As an engineer, your're probably familiar with trade-offs in material selection for projects and the concept of interfaces in systems. My experience in systems engineering tells me that 95% of all problems occur at interface points, be they electrical, hydraulic, pneumatic, or mechanical. Places where stuff plugs together, or where dissimilar materials contact are where you will usually find the problems.
Now, ask yourself a simple question: If a house is plumbed with the same material throughout, will it be more reliable than a house plumbed with two different materials mechanically joined at dozens of interface points? And which has higher reliability, a soldered, metal-metal joint, or a mechanically-crimped platic-metal joint?
PEX is often portrayed as a point-point plumbing system when it actually has _mechanical_ crimped connections at almost every fitting. In one house I saw, the plumber who installed the PEX used elbow fittings and splice connectors so the result was almost the same as a traditional sweated copper install. There were over a dozen mechanical crimped joints in the shower area alone!
I hate to sound like a dinosaur, but this stuff sounds too good to be true. I'll stick with proven technology.
"I hate to sound like a dinosaur, but this stuff sounds too good to be true. I'll stick with proven technology."

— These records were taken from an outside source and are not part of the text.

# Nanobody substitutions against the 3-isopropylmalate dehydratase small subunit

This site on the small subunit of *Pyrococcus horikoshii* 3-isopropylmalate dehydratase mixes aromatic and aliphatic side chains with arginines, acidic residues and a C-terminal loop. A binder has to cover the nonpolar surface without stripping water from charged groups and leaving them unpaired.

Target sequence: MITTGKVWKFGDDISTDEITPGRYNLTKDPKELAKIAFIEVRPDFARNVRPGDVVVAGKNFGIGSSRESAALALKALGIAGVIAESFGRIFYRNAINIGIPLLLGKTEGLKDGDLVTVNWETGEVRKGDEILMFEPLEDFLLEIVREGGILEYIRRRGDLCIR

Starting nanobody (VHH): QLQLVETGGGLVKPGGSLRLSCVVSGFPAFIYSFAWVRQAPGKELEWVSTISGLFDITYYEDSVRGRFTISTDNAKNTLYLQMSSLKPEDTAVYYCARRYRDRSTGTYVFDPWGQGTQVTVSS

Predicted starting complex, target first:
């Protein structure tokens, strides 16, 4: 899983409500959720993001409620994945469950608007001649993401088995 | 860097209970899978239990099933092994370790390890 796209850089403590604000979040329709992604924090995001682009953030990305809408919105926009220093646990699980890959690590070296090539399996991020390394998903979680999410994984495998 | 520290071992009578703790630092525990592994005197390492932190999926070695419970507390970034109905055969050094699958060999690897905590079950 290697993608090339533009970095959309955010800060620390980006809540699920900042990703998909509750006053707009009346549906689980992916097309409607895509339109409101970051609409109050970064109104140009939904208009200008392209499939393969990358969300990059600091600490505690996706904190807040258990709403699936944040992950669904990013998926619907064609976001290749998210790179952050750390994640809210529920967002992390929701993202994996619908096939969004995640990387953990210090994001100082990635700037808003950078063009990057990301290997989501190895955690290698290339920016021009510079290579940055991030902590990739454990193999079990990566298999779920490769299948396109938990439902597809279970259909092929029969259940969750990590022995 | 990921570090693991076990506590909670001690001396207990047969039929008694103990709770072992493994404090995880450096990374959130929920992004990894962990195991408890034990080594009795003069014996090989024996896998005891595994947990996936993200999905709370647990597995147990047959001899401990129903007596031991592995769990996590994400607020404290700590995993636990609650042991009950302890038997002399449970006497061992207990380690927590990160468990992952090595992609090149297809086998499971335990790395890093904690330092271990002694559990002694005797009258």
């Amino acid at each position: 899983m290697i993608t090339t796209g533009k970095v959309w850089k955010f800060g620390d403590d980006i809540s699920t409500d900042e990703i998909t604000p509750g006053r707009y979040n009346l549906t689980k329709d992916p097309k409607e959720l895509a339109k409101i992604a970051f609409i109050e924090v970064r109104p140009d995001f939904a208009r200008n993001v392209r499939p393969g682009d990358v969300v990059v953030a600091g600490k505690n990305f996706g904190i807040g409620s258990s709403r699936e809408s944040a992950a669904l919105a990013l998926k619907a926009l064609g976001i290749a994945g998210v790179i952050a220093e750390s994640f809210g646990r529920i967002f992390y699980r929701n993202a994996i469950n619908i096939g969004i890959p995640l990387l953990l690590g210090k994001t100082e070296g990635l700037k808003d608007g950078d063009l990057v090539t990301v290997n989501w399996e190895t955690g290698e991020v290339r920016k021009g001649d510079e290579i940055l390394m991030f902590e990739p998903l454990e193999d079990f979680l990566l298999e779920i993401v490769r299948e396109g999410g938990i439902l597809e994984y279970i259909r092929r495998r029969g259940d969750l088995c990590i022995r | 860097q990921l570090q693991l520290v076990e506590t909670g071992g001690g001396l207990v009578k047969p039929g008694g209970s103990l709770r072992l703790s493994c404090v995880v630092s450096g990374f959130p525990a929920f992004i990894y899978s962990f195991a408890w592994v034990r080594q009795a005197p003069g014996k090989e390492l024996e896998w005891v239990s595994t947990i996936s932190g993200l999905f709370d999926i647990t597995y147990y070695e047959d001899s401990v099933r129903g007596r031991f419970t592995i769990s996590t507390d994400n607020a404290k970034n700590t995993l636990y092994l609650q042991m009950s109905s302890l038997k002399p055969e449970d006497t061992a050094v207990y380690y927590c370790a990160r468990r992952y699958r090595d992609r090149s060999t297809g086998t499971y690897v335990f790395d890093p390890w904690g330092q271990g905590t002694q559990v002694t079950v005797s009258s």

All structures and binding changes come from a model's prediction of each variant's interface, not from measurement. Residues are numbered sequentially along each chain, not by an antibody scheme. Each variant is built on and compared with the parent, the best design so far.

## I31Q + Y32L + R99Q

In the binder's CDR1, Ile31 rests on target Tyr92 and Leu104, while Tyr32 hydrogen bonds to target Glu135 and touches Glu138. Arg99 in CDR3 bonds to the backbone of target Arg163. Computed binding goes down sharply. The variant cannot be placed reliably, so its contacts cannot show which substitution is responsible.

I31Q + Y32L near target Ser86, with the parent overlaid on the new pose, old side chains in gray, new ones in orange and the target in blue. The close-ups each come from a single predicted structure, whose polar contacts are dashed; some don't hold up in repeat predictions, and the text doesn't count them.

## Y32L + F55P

Are you suggesting that PEX has either not been proven or has been disproven in its use during the past 25-30 years? I know you do not walk everywhere you go. Sometimes you trust newer technologies like the automobile, over your feet. :)
I don't believe they're saying this material will fail in one year or ten. What they're saying is that if the installation is done by a technician trained and certified there is SOME guarantee that it will be installed in accordance with methods approved by the manufacturer. If done by someone not certified, they have no way of knowing if the install was done correctly, thus the difference in warranty time. While relatively new in the US, PEX has been in use successfully in Europe for over 40 years.